» **EXERCISE DESCRIPTION**
Locate the line that contains "## 4. Val57Leu and Val58Ile" in the data that follows. Copy it and every subsequent line to the end, exactly, excluding pictures.

--- DATA ---

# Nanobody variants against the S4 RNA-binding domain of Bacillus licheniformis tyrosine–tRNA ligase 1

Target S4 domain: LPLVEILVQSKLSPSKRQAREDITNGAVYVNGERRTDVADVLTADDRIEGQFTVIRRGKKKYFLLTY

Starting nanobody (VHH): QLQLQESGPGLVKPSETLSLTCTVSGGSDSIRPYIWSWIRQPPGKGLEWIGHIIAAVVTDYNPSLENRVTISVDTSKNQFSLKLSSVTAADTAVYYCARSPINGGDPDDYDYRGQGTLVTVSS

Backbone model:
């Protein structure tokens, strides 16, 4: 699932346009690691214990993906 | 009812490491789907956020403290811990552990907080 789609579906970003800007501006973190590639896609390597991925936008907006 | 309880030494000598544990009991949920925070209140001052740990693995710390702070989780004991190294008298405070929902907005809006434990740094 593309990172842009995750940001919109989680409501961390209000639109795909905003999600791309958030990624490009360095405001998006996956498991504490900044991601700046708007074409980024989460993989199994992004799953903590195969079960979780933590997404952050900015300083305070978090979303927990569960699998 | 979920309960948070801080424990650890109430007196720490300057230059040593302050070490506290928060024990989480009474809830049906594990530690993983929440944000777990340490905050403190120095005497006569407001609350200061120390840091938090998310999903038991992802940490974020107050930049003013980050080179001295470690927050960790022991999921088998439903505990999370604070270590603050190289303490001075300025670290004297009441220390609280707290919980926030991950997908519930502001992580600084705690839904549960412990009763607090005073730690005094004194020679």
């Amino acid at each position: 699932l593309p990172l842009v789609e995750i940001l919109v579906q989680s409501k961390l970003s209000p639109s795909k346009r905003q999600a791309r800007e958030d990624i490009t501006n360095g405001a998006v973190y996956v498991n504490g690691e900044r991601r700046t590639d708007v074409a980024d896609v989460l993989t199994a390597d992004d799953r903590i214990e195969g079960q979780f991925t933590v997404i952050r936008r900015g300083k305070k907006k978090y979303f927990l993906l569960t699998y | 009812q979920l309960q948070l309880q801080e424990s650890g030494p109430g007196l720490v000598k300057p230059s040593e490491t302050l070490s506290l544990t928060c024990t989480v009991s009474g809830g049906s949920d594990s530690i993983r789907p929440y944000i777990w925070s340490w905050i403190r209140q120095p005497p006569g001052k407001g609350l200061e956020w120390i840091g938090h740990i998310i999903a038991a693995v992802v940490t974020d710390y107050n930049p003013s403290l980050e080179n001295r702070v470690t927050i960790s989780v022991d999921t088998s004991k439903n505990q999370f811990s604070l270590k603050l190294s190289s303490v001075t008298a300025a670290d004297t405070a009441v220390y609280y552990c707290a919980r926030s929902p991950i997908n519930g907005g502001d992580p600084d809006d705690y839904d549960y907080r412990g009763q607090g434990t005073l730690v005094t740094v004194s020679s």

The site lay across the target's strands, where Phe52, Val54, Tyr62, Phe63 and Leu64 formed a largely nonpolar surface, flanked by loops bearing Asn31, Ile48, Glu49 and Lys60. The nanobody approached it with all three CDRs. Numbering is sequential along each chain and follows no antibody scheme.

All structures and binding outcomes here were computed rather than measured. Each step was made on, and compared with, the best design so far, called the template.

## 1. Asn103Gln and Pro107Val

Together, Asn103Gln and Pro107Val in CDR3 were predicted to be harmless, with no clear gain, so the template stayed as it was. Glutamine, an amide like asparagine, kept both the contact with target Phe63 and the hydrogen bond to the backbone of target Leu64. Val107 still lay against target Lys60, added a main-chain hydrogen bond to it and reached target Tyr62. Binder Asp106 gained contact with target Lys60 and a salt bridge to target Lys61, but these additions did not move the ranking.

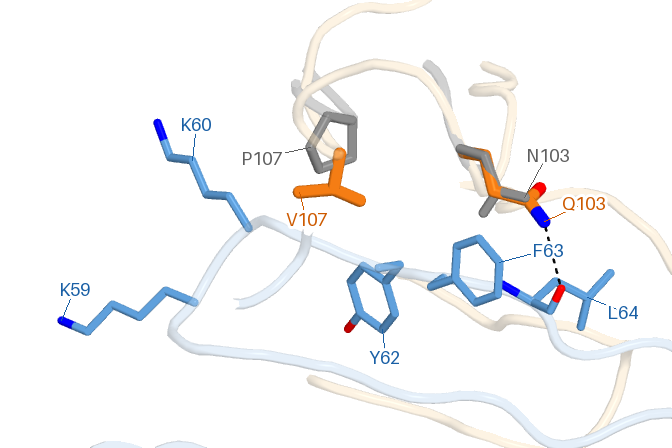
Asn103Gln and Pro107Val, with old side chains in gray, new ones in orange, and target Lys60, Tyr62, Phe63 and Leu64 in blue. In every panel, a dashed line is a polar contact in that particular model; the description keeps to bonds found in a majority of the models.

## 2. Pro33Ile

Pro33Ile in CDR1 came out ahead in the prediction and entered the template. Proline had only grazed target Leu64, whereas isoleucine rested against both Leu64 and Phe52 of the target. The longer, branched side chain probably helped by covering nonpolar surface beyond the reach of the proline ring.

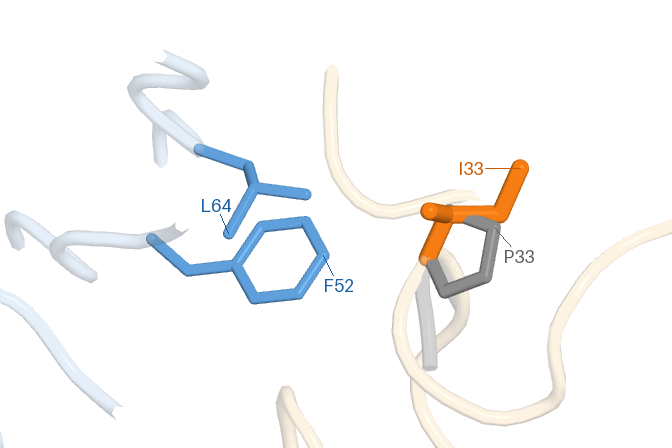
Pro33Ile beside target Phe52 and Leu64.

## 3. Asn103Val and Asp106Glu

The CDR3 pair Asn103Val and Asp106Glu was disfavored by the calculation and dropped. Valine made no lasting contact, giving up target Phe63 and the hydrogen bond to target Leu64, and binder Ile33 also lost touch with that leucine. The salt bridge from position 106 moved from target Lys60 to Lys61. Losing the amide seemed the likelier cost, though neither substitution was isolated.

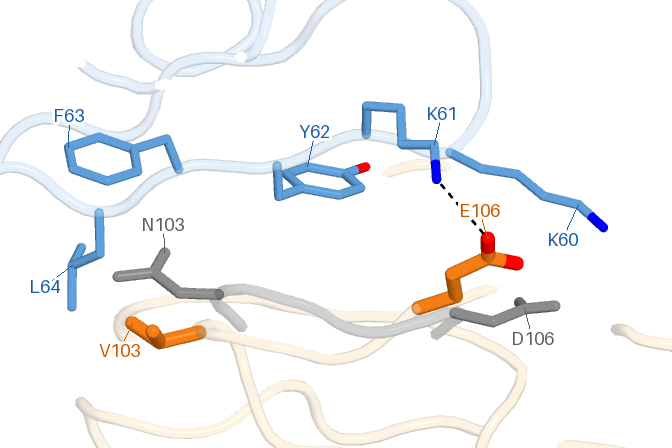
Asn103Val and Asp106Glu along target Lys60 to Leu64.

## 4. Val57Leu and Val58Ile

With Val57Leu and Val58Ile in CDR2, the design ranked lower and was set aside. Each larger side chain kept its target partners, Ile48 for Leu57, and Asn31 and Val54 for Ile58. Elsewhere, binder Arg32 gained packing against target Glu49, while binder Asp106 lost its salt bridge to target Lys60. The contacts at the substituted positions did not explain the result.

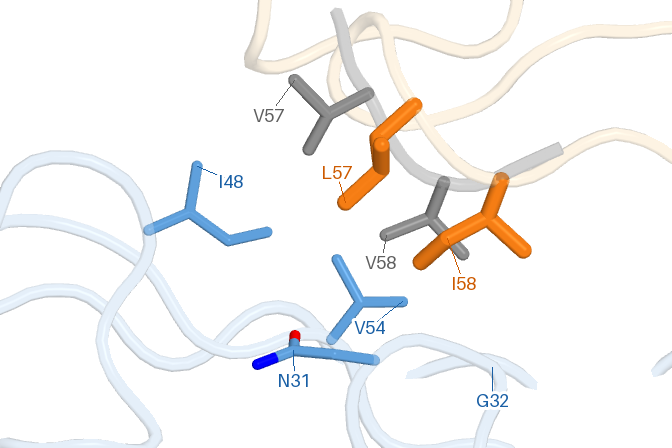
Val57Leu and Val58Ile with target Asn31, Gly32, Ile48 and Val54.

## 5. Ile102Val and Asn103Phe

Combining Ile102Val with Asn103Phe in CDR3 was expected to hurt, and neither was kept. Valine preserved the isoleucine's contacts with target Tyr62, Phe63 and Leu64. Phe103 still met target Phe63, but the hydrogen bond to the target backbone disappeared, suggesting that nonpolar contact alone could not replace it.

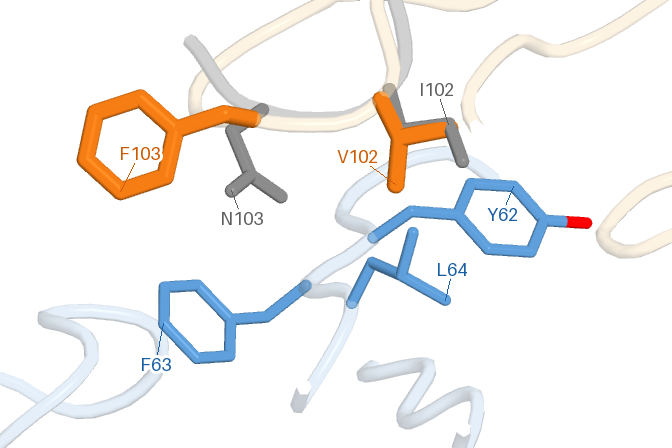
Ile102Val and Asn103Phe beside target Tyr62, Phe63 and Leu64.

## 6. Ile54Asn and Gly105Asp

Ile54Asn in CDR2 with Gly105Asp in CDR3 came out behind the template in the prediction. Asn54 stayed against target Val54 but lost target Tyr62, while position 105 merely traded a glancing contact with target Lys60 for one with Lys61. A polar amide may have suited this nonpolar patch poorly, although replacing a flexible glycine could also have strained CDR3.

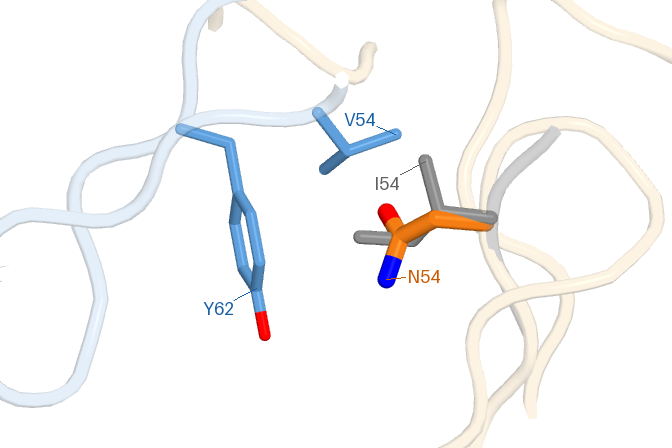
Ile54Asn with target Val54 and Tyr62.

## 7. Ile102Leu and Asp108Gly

---

» **THE COMPLETED TASK**
## 4. Val57Leu and Val58Ile

With Val57Leu and Val58Ile in CDR2, the design ranked lower and was set aside. Each larger side chain kept its target partners, Ile48 for Leu57, and Asn31 and Val54 for Ile58. Elsewhere, binder Arg32 gained packing against target Glu49, while binder Asp106 lost its salt bridge to target Lys60. The contacts at the substituted positions did not explain the result.

Val57Leu and Val58Ile with target Asn31, Gly32, Ile48 and Val54.

## 5. Ile102Val and Asn103Phe

Combining Ile102Val with Asn103Phe in CDR3 was expected to hurt, and neither was kept. Valine preserved the isoleucine's contacts with target Tyr62, Phe63 and Leu64. Phe103 still met target Phe63, but the hydrogen bond to the target backbone disappeared, suggesting that nonpolar contact alone could not replace it.

Ile102Val and Asn103Phe beside target Tyr62, Phe63 and Leu64.

## 6. Ile54Asn and Gly105Asp

Ile54Asn in CDR2 with Gly105Asp in CDR3 came out behind the template in the prediction. Asn54 stayed against target Val54 but lost target Tyr62, while position 105 merely traded a glancing contact with target Lys60 for one with Lys61. A polar amide may have suited this nonpolar patch poorly, although replacing a flexible glycine could also have strained CDR3.

Ile54Asn with target Val54 and Tyr62.

## 7. Ile102Leu and Asp108Gly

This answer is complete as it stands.